Currently, the only way space weather experts can predict when a major solar storm will occur is by tracking the path of sunspots.

“If you watch a sunspot orbiting the sun, which we call an ‘active region,’ you’re going to see that sunspot, and it’s going to be facing Earth in a couple of days,” Dr. McDowell said in May. “So if it burps, we could be in trouble.”

“So there is a certain level of prediction possible. We are working on improving that,” he added.

What is the solar cycle?

The Sun is a huge ball of hot, electrically charged gas that moves, generating a powerful magnetic field.

This magnetic field undergoes a cycle called the solar cycle.

Every 11 years or so, the Sun's magnetic field completely flips, meaning the Sun's north and south poles swap places.

The solar cycle affects activity on the Sun's surface, such as sunspots caused by the Sun's magnetic fields.

Every 11 years, the Sun's magnetic field flips, meaning the Sun's north and south poles switch places.
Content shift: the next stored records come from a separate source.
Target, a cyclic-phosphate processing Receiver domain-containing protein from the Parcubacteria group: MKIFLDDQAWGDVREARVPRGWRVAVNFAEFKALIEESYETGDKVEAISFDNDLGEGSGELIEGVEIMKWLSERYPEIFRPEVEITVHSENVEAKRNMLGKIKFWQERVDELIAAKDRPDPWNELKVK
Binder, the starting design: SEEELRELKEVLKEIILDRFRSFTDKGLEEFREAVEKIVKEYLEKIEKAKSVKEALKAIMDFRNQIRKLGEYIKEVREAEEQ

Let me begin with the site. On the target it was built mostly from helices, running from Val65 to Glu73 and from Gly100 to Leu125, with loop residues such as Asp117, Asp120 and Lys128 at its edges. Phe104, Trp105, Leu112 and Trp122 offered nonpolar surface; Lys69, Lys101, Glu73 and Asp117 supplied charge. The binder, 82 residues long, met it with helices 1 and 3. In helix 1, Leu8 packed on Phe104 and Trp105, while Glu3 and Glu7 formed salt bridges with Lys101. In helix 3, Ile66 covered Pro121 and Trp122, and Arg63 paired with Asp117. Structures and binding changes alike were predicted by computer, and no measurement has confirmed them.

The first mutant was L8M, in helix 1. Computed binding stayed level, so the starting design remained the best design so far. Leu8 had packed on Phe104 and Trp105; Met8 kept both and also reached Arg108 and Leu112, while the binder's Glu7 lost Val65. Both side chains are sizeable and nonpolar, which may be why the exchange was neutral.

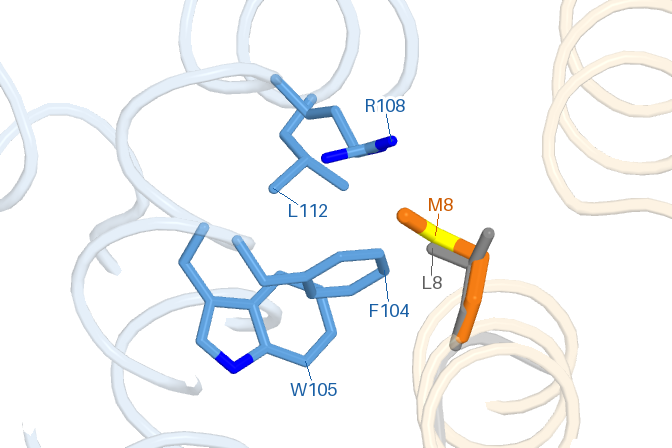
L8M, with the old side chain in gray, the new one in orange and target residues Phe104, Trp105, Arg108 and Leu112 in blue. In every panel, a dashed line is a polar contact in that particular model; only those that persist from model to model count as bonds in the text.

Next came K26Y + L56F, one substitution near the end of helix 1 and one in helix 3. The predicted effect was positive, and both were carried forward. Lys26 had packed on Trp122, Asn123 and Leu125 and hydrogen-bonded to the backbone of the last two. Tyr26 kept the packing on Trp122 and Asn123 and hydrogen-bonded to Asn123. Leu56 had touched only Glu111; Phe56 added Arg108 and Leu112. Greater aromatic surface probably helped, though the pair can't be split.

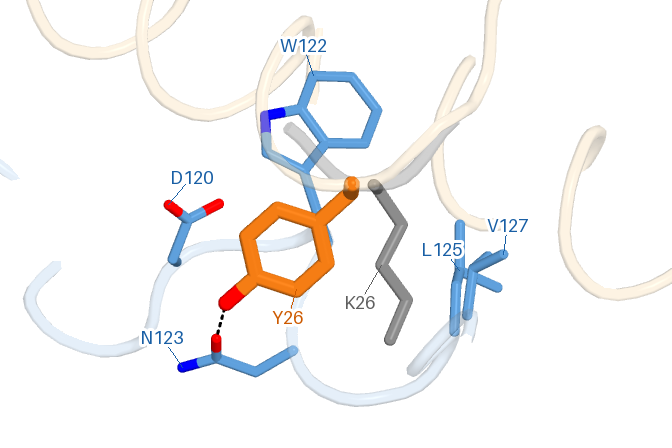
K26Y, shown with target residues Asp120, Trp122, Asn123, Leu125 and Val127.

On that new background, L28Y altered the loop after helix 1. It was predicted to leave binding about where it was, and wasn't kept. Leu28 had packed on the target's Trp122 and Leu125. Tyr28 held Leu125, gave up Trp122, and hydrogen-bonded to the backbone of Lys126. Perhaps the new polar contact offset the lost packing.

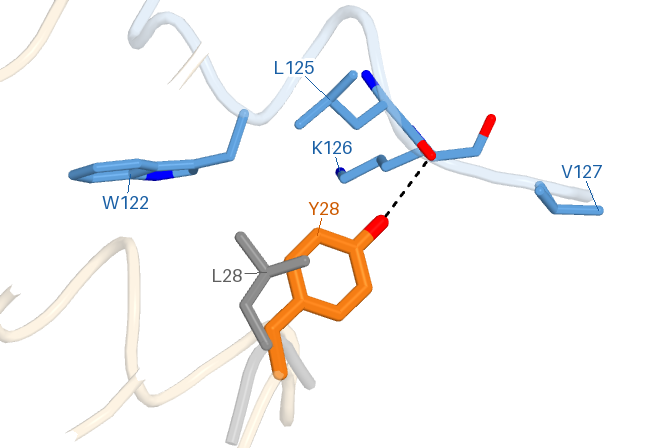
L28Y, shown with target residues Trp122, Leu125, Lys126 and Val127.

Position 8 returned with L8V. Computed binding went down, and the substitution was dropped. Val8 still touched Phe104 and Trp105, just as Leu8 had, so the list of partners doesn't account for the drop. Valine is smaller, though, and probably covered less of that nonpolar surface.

The solar cycle affects activity on the Sun's surface, increasing the number of sunspots during its strongest phase (2001) compared to its weakest phase (1996/2006).

One way to track the solar cycle is by counting the number of sunspots.

The solar cycle begins with a solar minimum, or when the number of sunspots on the Sun is at its lowest. Over time, solar activity — and the number of sunspots — increases.

The middle of the solar cycle is the maximum of solar activity, or when the Sun has the greatest number of sunspots.

When the cycle ends, it fades back to a minimum of solar activity and then a new cycle begins.

Giant explosions on the Sun, such as solar flares and coronal mass ejections, also increase during the solar cycle.

These explosions send powerful jets of energy and material into space that can have effects on Earth.

For example, volcanic eruptions can cause lights to appear in the sky, called aurora borealis, or affect radio communications and power grids on Earth.